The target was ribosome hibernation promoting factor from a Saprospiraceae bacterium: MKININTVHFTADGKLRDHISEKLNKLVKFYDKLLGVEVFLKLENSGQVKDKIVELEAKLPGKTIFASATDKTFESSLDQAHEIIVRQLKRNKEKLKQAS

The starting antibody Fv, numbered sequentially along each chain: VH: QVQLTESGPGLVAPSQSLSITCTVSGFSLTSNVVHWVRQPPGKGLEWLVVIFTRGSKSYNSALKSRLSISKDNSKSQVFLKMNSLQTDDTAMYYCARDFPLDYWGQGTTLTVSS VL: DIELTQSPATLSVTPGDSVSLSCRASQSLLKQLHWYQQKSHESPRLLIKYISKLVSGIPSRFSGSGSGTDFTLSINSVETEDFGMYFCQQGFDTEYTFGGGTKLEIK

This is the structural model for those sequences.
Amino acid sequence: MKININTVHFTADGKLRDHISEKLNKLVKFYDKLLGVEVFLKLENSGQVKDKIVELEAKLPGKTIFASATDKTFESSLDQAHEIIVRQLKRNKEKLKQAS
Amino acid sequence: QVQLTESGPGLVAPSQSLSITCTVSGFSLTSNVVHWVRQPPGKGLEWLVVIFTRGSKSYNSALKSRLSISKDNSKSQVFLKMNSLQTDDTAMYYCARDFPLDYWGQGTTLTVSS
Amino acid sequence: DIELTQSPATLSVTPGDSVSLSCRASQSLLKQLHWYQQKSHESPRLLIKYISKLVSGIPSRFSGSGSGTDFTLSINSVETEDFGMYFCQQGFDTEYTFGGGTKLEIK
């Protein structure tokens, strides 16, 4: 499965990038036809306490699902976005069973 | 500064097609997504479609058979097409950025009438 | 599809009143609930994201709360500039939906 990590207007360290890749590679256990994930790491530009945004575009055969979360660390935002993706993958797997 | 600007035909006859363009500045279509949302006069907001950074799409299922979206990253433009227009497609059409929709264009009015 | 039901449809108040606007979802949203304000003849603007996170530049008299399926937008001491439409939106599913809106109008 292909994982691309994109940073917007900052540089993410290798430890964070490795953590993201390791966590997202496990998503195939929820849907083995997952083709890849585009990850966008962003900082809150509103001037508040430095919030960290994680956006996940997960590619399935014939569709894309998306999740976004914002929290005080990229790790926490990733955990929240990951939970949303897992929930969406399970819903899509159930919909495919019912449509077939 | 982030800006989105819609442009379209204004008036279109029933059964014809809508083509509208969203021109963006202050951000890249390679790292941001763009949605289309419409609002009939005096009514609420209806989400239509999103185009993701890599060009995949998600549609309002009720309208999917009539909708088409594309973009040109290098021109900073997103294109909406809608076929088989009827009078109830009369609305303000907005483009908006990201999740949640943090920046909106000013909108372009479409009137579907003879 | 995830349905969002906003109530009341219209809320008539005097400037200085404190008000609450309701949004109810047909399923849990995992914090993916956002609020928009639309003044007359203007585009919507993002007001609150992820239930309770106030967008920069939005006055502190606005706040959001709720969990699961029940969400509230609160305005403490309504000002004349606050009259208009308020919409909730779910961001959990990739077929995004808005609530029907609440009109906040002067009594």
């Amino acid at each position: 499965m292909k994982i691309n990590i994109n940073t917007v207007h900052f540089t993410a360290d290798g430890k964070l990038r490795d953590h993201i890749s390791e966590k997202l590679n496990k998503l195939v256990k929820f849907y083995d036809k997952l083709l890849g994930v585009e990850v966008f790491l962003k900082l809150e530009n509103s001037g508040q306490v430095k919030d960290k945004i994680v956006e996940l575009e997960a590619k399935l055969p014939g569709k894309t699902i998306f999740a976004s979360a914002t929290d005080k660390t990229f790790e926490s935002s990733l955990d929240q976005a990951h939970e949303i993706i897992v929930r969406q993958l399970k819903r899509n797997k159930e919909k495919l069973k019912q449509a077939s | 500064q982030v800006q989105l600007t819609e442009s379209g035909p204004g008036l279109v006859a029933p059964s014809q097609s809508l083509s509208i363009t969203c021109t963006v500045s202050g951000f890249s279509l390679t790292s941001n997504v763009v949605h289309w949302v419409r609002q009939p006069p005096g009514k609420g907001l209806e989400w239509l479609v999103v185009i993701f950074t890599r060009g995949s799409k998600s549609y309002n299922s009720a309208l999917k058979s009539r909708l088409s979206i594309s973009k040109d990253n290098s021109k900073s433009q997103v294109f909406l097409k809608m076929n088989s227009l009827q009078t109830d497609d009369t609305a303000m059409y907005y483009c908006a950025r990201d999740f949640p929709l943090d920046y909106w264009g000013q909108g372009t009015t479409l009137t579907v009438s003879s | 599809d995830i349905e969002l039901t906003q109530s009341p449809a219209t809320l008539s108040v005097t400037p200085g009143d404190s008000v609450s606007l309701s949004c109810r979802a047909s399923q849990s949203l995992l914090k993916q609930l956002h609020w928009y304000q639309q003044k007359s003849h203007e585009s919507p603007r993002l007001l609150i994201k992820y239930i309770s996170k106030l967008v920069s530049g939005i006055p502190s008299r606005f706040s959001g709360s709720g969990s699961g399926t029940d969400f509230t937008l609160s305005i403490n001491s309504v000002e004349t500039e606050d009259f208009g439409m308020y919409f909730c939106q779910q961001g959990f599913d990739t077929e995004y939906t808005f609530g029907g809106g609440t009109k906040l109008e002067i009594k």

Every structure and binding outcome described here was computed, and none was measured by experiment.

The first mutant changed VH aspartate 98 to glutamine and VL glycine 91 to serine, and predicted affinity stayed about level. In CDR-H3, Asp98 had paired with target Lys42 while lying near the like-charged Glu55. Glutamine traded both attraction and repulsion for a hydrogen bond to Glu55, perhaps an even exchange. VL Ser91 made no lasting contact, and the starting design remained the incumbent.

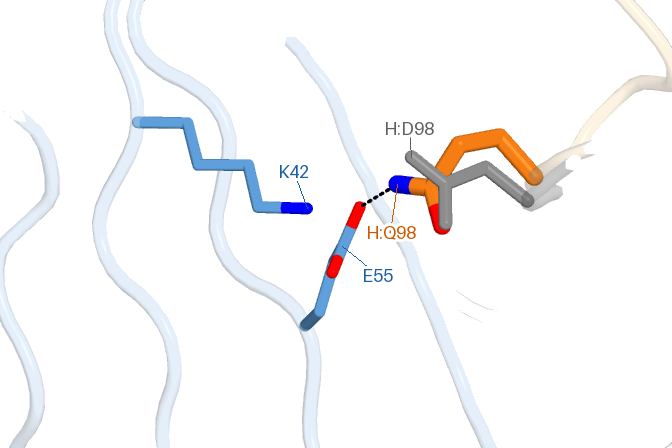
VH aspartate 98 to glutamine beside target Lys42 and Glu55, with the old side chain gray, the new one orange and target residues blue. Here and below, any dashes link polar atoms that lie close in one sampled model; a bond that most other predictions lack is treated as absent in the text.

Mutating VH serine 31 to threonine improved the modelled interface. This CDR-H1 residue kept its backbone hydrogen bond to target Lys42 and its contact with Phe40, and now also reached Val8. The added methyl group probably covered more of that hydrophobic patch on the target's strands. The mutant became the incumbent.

- **Work required**:
Write the lines above out again exactly, excluding every picture.

- **Task response**:
The target was ribosome hibernation promoting factor from a Saprospiraceae bacterium: MKININTVHFTADGKLRDHISEKLNKLVKFYDKLLGVEVFLKLENSGQVKDKIVELEAKLPGKTIFASATDKTFESSLDQAHEIIVRQLKRNKEKLKQAS

The starting antibody Fv, numbered sequentially along each chain: VH: QVQLTESGPGLVAPSQSLSITCTVSGFSLTSNVVHWVRQPPGKGLEWLVVIFTRGSKSYNSALKSRLSISKDNSKSQVFLKMNSLQTDDTAMYYCARDFPLDYWGQGTTLTVSS VL: DIELTQSPATLSVTPGDSVSLSCRASQSLLKQLHWYQQKSHESPRLLIKYISKLVSGIPSRFSGSGSGTDFTLSINSVETEDFGMYFCQQGFDTEYTFGGGTKLEIK

This is the structural model for those sequences.
Amino acid sequence: MKININTVHFTADGKLRDHISEKLNKLVKFYDKLLGVEVFLKLENSGQVKDKIVELEAKLPGKTIFASATDKTFESSLDQAHEIIVRQLKRNKEKLKQAS
Amino acid sequence: QVQLTESGPGLVAPSQSLSITCTVSGFSLTSNVVHWVRQPPGKGLEWLVVIFTRGSKSYNSALKSRLSISKDNSKSQVFLKMNSLQTDDTAMYYCARDFPLDYWGQGTTLTVSS
Amino acid sequence: DIELTQSPATLSVTPGDSVSLSCRASQSLLKQLHWYQQKSHESPRLLIKYISKLVSGIPSRFSGSGSGTDFTLSINSVETEDFGMYFCQQGFDTEYTFGGGTKLEIK
């Protein structure tokens, strides 16, 4: 499965990038036809306490699902976005069973 | 500064097609997504479609058979097409950025009438 | 599809009143609930994201709360500039939906 990590207007360290890749590679256990994930790491530009945004575009055969979360660390935002993706993958797997 | 600007035909006859363009500045279509949302006069907001950074799409299922979206990253433009227009497609059409929709264009009015 | 039901449809108040606007979802949203304000003849603007996170530049008299399926937008001491439409939106599913809106109008 292909994982691309994109940073917007900052540089993410290798430890964070490795953590993201390791966590997202496990998503195939929820849907083995997952083709890849585009990850966008962003900082809150509103001037508040430095919030960290994680956006996940997960590619399935014939569709894309998306999740976004914002929290005080990229790790926490990733955990929240990951939970949303897992929930969406399970819903899509159930919909495919019912449509077939 | 982030800006989105819609442009379209204004008036279109029933059964014809809508083509509208969203021109963006202050951000890249390679790292941001763009949605289309419409609002009939005096009514609420209806989400239509999103185009993701890599060009995949998600549609309002009720309208999917009539909708088409594309973009040109290098021109900073997103294109909406809608076929088989009827009078109830009369609305303000907005483009908006990201999740949640943090920046909106000013909108372009479409009137579907003879 | 995830349905969002906003109530009341219209809320008539005097400037200085404190008000609450309701949004109810047909399923849990995992914090993916956002609020928009639309003044007359203007585009919507993002007001609150992820239930309770106030967008920069939005006055502190606005706040959001709720969990699961029940969400509230609160305005403490309504000002004349606050009259208009308020919409909730779910961001959990990739077929995004808005609530029907609440009109906040002067009594």
């Amino acid at each position: 499965m292909k994982i691309n990590i994109n940073t917007v207007h900052f540089t993410a360290d290798g430890k964070l990038r490795d953590h993201i890749s390791e966590k997202l590679n496990k998503l195939v256990k929820f849907y083995d036809k997952l083709l890849g994930v585009e990850v966008f790491l962003k900082l809150e530009n509103s001037g508040q306490v430095k919030d960290k945004i994680v956006e996940l575009e997960a590619k399935l055969p014939g569709k894309t699902i998306f999740a976004s979360a914002t929290d005080k660390t990229f790790e926490s935002s990733l955990d929240q976005a990951h939970e949303i993706i897992v929930r969406q993958l399970k819903r899509n797997k159930e919909k495919l069973k019912q449509a077939s | 500064q982030v800006q989105l600007t819609e442009s379209g035909p204004g008036l279109v006859a029933p059964s014809q097609s809508l083509s509208i363009t969203c021109t963006v500045s202050g951000f890249s279509l390679t790292s941001n997504v763009v949605h289309w949302v419409r609002q009939p006069p005096g009514k609420g907001l209806e989400w239509l479609v999103v185009i993701f950074t890599r060009g995949s799409k998600s549609y309002n299922s009720a309208l999917k058979s009539r909708l088409s979206i594309s973009k040109d990253n290098s021109k900073s433009q997103v294109f909406l097409k809608m076929n088989s227009l009827q009078t109830d497609d009369t609305a303000m059409y907005y483009c908006a950025r990201d999740f949640p929709l943090d920046y909106w264009g000013q909108g372009t009015t479409l009137t579907v009438s003879s | 599809d995830i349905e969002l039901t906003q109530s009341p449809a219209t809320l008539s108040v005097t400037p200085g009143d404190s008000v609450s606007l309701s949004c109810r979802a047909s399923q849990s949203l995992l914090k993916q609930l956002h609020w928009y304000q639309q003044k007359s003849h203007e585009s919507p603007r993002l007001l609150i994201k992820y239930i309770s996170k106030l967008v920069s530049g939005i006055p502190s008299r606005f706040s959001g709360s709720g969990s699961g399926t029940d969400f509230t937008l609160s305005i403490n001491s309504v000002e004349t500039e606050d009259f208009g439409m308020y919409f909730c939106q779910q961001g959990f599913d990739t077929e995004y939906t808005f609530g029907g809106g609440t009109k906040l109008e002067i009594k």

Every structure and binding outcome described here was computed, and none was measured by experiment.

The first mutant changed VH aspartate 98 to glutamine and VL glycine 91 to serine, and predicted affinity stayed about level. In CDR-H3, Asp98 had paired with target Lys42 while lying near the like-charged Glu55. Glutamine traded both attraction and repulsion for a hydrogen bond to Glu55, perhaps an even exchange. VL Ser91 made no lasting contact, and the starting design remained the incumbent.

VH aspartate 98 to glutamine beside target Lys42 and Glu55, with the old side chain gray, the new one orange and target residues blue. Here and below, any dashes link polar atoms that lie close in one sampled model; a bond that most other predictions lack is treated as absent in the text.

Mutating VH serine 31 to threonine improved the modelled interface. This CDR-H1 residue kept its backbone hydrogen bond to target Lys42 and its contact with Phe40, and now also reached Val8. The added methyl group probably covered more of that hydrophobic patch on the target's strands. The mutant became the incumbent.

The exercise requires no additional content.